[Dataset records — start]

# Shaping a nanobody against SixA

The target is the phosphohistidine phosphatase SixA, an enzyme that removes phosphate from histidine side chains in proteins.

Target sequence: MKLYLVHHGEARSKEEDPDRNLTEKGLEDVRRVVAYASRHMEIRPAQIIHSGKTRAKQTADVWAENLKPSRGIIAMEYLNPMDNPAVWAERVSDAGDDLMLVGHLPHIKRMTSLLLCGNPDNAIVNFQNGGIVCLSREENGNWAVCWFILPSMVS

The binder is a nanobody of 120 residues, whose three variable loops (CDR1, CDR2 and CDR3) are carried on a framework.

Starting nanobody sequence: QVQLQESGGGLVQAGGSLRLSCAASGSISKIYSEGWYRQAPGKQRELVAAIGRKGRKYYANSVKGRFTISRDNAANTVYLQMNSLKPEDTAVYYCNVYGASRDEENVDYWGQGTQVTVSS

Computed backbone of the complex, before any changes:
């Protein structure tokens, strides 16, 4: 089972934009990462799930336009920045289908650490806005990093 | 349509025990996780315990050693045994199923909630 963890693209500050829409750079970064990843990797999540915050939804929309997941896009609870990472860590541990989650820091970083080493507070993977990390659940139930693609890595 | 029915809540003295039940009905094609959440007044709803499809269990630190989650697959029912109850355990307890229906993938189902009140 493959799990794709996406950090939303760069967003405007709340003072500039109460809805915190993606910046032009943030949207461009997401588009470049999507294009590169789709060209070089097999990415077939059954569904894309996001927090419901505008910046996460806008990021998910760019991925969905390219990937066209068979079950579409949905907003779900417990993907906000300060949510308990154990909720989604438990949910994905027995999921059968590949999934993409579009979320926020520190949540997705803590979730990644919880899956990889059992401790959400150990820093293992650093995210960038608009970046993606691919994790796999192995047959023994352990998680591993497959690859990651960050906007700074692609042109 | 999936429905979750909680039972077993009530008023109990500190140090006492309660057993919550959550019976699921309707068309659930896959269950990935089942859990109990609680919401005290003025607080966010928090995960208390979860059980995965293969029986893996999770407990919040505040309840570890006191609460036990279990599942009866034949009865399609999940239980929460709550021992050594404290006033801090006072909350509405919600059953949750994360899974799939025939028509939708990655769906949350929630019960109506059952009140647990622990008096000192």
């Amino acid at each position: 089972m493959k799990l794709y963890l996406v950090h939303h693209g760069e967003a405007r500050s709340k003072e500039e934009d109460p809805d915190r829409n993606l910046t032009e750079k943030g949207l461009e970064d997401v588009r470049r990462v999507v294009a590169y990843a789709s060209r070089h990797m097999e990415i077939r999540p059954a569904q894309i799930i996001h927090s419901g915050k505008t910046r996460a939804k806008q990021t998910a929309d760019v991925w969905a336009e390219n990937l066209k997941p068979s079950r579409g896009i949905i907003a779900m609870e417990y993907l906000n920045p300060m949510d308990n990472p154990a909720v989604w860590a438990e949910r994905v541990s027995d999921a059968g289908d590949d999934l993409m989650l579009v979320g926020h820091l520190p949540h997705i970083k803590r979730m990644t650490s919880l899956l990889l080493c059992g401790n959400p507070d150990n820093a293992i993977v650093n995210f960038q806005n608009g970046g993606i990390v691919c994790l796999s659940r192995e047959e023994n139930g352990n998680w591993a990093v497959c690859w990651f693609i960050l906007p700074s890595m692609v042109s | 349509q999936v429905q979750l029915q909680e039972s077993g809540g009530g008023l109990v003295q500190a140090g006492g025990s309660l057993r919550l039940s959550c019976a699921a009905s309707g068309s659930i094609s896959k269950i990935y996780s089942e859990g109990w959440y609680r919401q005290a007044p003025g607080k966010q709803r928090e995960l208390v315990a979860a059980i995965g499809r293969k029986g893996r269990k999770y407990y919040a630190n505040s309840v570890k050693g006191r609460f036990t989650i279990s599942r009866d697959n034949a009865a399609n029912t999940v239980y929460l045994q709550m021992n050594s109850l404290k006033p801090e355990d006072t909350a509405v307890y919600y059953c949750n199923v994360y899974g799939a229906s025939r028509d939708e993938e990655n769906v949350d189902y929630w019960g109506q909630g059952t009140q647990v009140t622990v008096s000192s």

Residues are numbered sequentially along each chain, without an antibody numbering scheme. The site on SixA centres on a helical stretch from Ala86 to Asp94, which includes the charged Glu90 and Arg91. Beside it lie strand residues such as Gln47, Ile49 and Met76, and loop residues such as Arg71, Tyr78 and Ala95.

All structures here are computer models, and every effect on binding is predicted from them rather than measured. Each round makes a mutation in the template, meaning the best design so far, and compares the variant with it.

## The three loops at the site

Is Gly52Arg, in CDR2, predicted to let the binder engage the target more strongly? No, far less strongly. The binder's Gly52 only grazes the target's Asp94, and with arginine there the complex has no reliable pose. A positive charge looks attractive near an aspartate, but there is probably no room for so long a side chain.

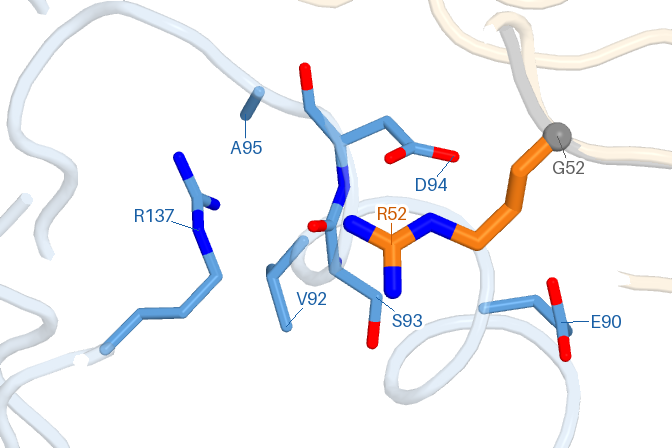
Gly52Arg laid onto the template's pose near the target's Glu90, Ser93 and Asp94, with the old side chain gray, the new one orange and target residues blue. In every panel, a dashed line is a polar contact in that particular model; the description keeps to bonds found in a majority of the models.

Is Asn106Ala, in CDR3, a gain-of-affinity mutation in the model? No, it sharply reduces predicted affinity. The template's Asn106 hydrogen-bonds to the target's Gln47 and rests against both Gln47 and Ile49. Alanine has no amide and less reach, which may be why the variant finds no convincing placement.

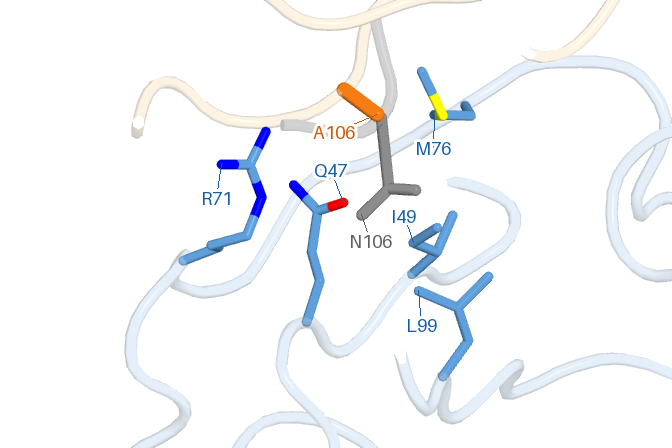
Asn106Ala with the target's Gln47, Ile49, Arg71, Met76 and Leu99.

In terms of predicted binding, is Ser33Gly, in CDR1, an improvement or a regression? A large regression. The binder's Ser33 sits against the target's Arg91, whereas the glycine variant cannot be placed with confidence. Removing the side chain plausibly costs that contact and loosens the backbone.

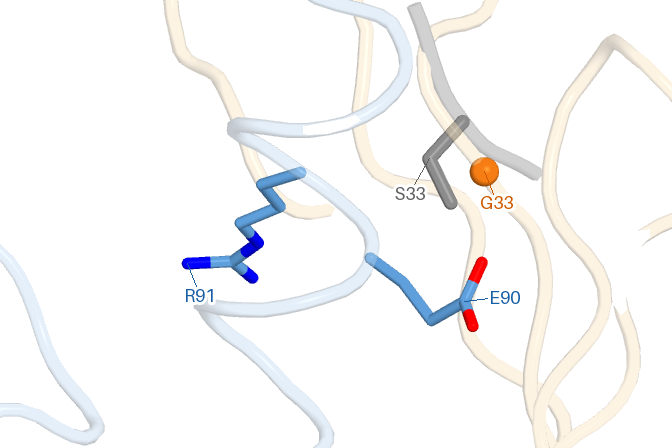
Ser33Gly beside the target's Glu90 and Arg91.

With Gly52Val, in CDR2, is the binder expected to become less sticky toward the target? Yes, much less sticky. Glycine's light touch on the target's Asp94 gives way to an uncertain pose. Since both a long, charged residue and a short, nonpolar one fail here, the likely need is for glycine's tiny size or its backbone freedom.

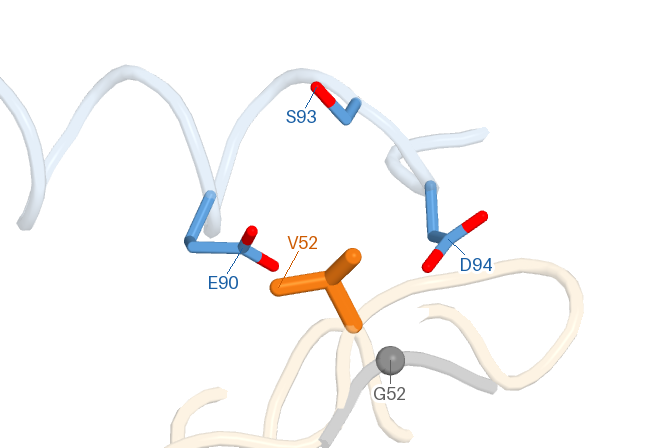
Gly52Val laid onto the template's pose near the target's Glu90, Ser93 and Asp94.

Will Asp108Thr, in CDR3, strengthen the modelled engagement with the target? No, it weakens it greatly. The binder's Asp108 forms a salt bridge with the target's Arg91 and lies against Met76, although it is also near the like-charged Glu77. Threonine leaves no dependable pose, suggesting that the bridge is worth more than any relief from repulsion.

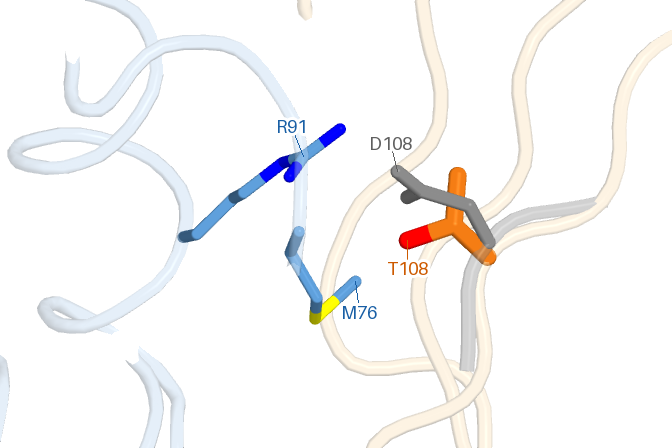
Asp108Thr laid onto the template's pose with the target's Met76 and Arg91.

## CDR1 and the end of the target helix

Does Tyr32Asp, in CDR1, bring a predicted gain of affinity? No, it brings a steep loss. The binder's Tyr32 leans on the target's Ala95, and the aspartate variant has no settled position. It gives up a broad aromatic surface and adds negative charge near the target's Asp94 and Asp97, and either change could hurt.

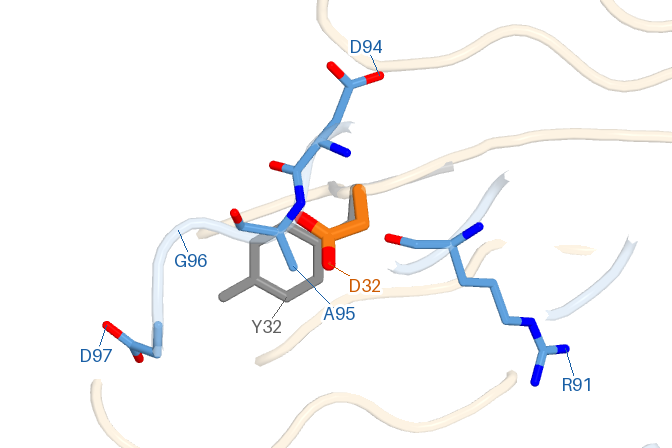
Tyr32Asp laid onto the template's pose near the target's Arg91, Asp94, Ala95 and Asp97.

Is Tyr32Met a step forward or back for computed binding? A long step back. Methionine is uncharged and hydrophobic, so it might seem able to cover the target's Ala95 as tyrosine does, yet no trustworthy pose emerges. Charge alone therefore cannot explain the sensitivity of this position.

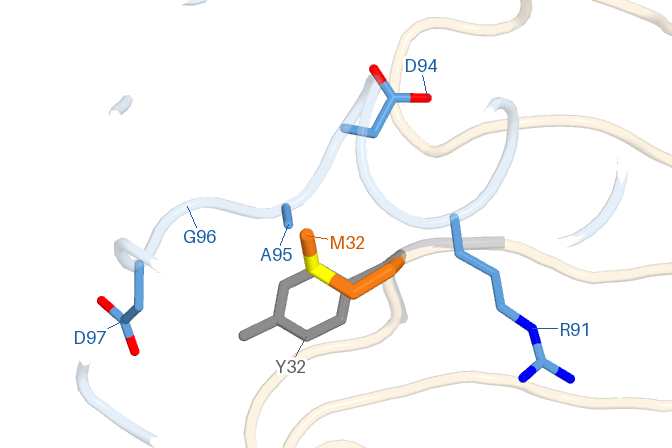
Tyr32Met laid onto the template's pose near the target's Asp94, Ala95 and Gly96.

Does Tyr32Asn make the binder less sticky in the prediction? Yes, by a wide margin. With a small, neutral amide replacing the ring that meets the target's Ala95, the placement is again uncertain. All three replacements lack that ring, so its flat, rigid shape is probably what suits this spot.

[Dataset records — finish]

● **Task details**
All of the entries above must be reproduced exactly, and no image may be included.

● **Answer for the task**
# Shaping a nanobody against SixA

The target is the phosphohistidine phosphatase SixA, an enzyme that removes phosphate from histidine side chains in proteins.

Target sequence: MKLYLVHHGEARSKEEDPDRNLTEKGLEDVRRVVAYASRHMEIRPAQIIHSGKTRAKQTADVWAENLKPSRGIIAMEYLNPMDNPAVWAERVSDAGDDLMLVGHLPHIKRMTSLLLCGNPDNAIVNFQNGGIVCLSREENGNWAVCWFILPSMVS

The binder is a nanobody of 120 residues, whose three variable loops (CDR1, CDR2 and CDR3) are carried on a framework.

Starting nanobody sequence: QVQLQESGGGLVQAGGSLRLSCAASGSISKIYSEGWYRQAPGKQRELVAAIGRKGRKYYANSVKGRFTISRDNAANTVYLQMNSLKPEDTAVYYCNVYGASRDEENVDYWGQGTQVTVSS

Computed backbone of the complex, before any changes:
């Protein structure tokens, strides 16, 4: 089972934009990462799930336009920045289908650490806005990093 | 349509025990996780315990050693045994199923909630 963890693209500050829409750079970064990843990797999540915050939804929309997941896009609870990472860590541990989650820091970083080493507070993977990390659940139930693609890595 | 029915809540003295039940009905094609959440007044709803499809269990630190989650697959029912109850355990307890229906993938189902009140 493959799990794709996406950090939303760069967003405007709340003072500039109460809805915190993606910046032009943030949207461009997401588009470049999507294009590169789709060209070089097999990415077939059954569904894309996001927090419901505008910046996460806008990021998910760019991925969905390219990937066209068979079950579409949905907003779900417990993907906000300060949510308990154990909720989604438990949910994905027995999921059968590949999934993409579009979320926020520190949540997705803590979730990644919880899956990889059992401790959400150990820093293992650093995210960038608009970046993606691919994790796999192995047959023994352990998680591993497959690859990651960050906007700074692609042109 | 999936429905979750909680039972077993009530008023109990500190140090006492309660057993919550959550019976699921309707068309659930896959269950990935089942859990109990609680919401005290003025607080966010928090995960208390979860059980995965293969029986893996999770407990919040505040309840570890006191609460036990279990599942009866034949009865399609999940239980929460709550021992050594404290006033801090006072909350509405919600059953949750994360899974799939025939028509939708990655769906949350929630019960109506059952009140647990622990008096000192």
């Amino acid at each position: 089972m493959k799990l794709y963890l996406v950090h939303h693209g760069e967003a405007r500050s709340k003072e500039e934009d109460p809805d915190r829409n993606l910046t032009e750079k943030g949207l461009e970064d997401v588009r470049r990462v999507v294009a590169y990843a789709s060209r070089h990797m097999e990415i077939r999540p059954a569904q894309i799930i996001h927090s419901g915050k505008t910046r996460a939804k806008q990021t998910a929309d760019v991925w969905a336009e390219n990937l066209k997941p068979s079950r579409g896009i949905i907003a779900m609870e417990y993907l906000n920045p300060m949510d308990n990472p154990a909720v989604w860590a438990e949910r994905v541990s027995d999921a059968g289908d590949d999934l993409m989650l579009v979320g926020h820091l520190p949540h997705i970083k803590r979730m990644t650490s919880l899956l990889l080493c059992g401790n959400p507070d150990n820093a293992i993977v650093n995210f960038q806005n608009g970046g993606i990390v691919c994790l796999s659940r192995e047959e023994n139930g352990n998680w591993a990093v497959c690859w990651f693609i960050l906007p700074s890595m692609v042109s | 349509q999936v429905q979750l029915q909680e039972s077993g809540g009530g008023l109990v003295q500190a140090g006492g025990s309660l057993r919550l039940s959550c019976a699921a009905s309707g068309s659930i094609s896959k269950i990935y996780s089942e859990g109990w959440y609680r919401q005290a007044p003025g607080k966010q709803r928090e995960l208390v315990a979860a059980i995965g499809r293969k029986g893996r269990k999770y407990y919040a630190n505040s309840v570890k050693g006191r609460f036990t989650i279990s599942r009866d697959n034949a009865a399609n029912t999940v239980y929460l045994q709550m021992n050594s109850l404290k006033p801090e355990d006072t909350a509405v307890y919600y059953c949750n199923v994360y899974g799939a229906s025939r028509d939708e993938e990655n769906v949350d189902y929630w019960g109506q909630g059952t009140q647990v009140t622990v008096s000192s």

Residues are numbered sequentially along each chain, without an antibody numbering scheme. The site on SixA centres on a helical stretch from Ala86 to Asp94, which includes the charged Glu90 and Arg91. Beside it lie strand residues such as Gln47, Ile49 and Met76, and loop residues such as Arg71, Tyr78 and Ala95.

All structures here are computer models, and every effect on binding is predicted from them rather than measured. Each round makes a mutation in the template, meaning the best design so far, and compares the variant with it.

## The three loops at the site

Is Gly52Arg, in CDR2, predicted to let the binder engage the target more strongly? No, far less strongly. The binder's Gly52 only grazes the target's Asp94, and with arginine there the complex has no reliable pose. A positive charge looks attractive near an aspartate, but there is probably no room for so long a side chain.

Gly52Arg laid onto the template's pose near the target's Glu90, Ser93 and Asp94, with the old side chain gray, the new one orange and target residues blue. In every panel, a dashed line is a polar contact in that particular model; the description keeps to bonds found in a majority of the models.

Is Asn106Ala, in CDR3, a gain-of-affinity mutation in the model? No, it sharply reduces predicted affinity. The template's Asn106 hydrogen-bonds to the target's Gln47 and rests against both Gln47 and Ile49. Alanine has no amide and less reach, which may be why the variant finds no convincing placement.

Asn106Ala with the target's Gln47, Ile49, Arg71, Met76 and Leu99.

In terms of predicted binding, is Ser33Gly, in CDR1, an improvement or a regression? A large regression. The binder's Ser33 sits against the target's Arg91, whereas the glycine variant cannot be placed with confidence. Removing the side chain plausibly costs that contact and loosens the backbone.

Ser33Gly beside the target's Glu90 and Arg91.

With Gly52Val, in CDR2, is the binder expected to become less sticky toward the target? Yes, much less sticky. Glycine's light touch on the target's Asp94 gives way to an uncertain pose. Since both a long, charged residue and a short, nonpolar one fail here, the likely need is for glycine's tiny size or its backbone freedom.

Gly52Val laid onto the template's pose near the target's Glu90, Ser93 and Asp94.

Will Asp108Thr, in CDR3, strengthen the modelled engagement with the target? No, it weakens it greatly. The binder's Asp108 forms a salt bridge with the target's Arg91 and lies against Met76, although it is also near the like-charged Glu77. Threonine leaves no dependable pose, suggesting that the bridge is worth more than any relief from repulsion.

Asp108Thr laid onto the template's pose with the target's Met76 and Arg91.

## CDR1 and the end of the target helix

Does Tyr32Asp, in CDR1, bring a predicted gain of affinity? No, it brings a steep loss. The binder's Tyr32 leans on the target's Ala95, and the aspartate variant has no settled position. It gives up a broad aromatic surface and adds negative charge near the target's Asp94 and Asp97, and either change could hurt.

Tyr32Asp laid onto the template's pose near the target's Arg91, Asp94, Ala95 and Asp97.

Is Tyr32Met a step forward or back for computed binding? A long step back. Methionine is uncharged and hydrophobic, so it might seem able to cover the target's Ala95 as tyrosine does, yet no trustworthy pose emerges. Charge alone therefore cannot explain the sensitivity of this position.

Tyr32Met laid onto the template's pose near the target's Asp94, Ala95 and Gly96.

Does Tyr32Asn make the binder less sticky in the prediction? Yes, by a wide margin. With a small, neutral amide replacing the ring that meets the target's Ala95, the placement is again uncertain. All three replacements lack that ring, so its flat, rigid shape is probably what suits this spot.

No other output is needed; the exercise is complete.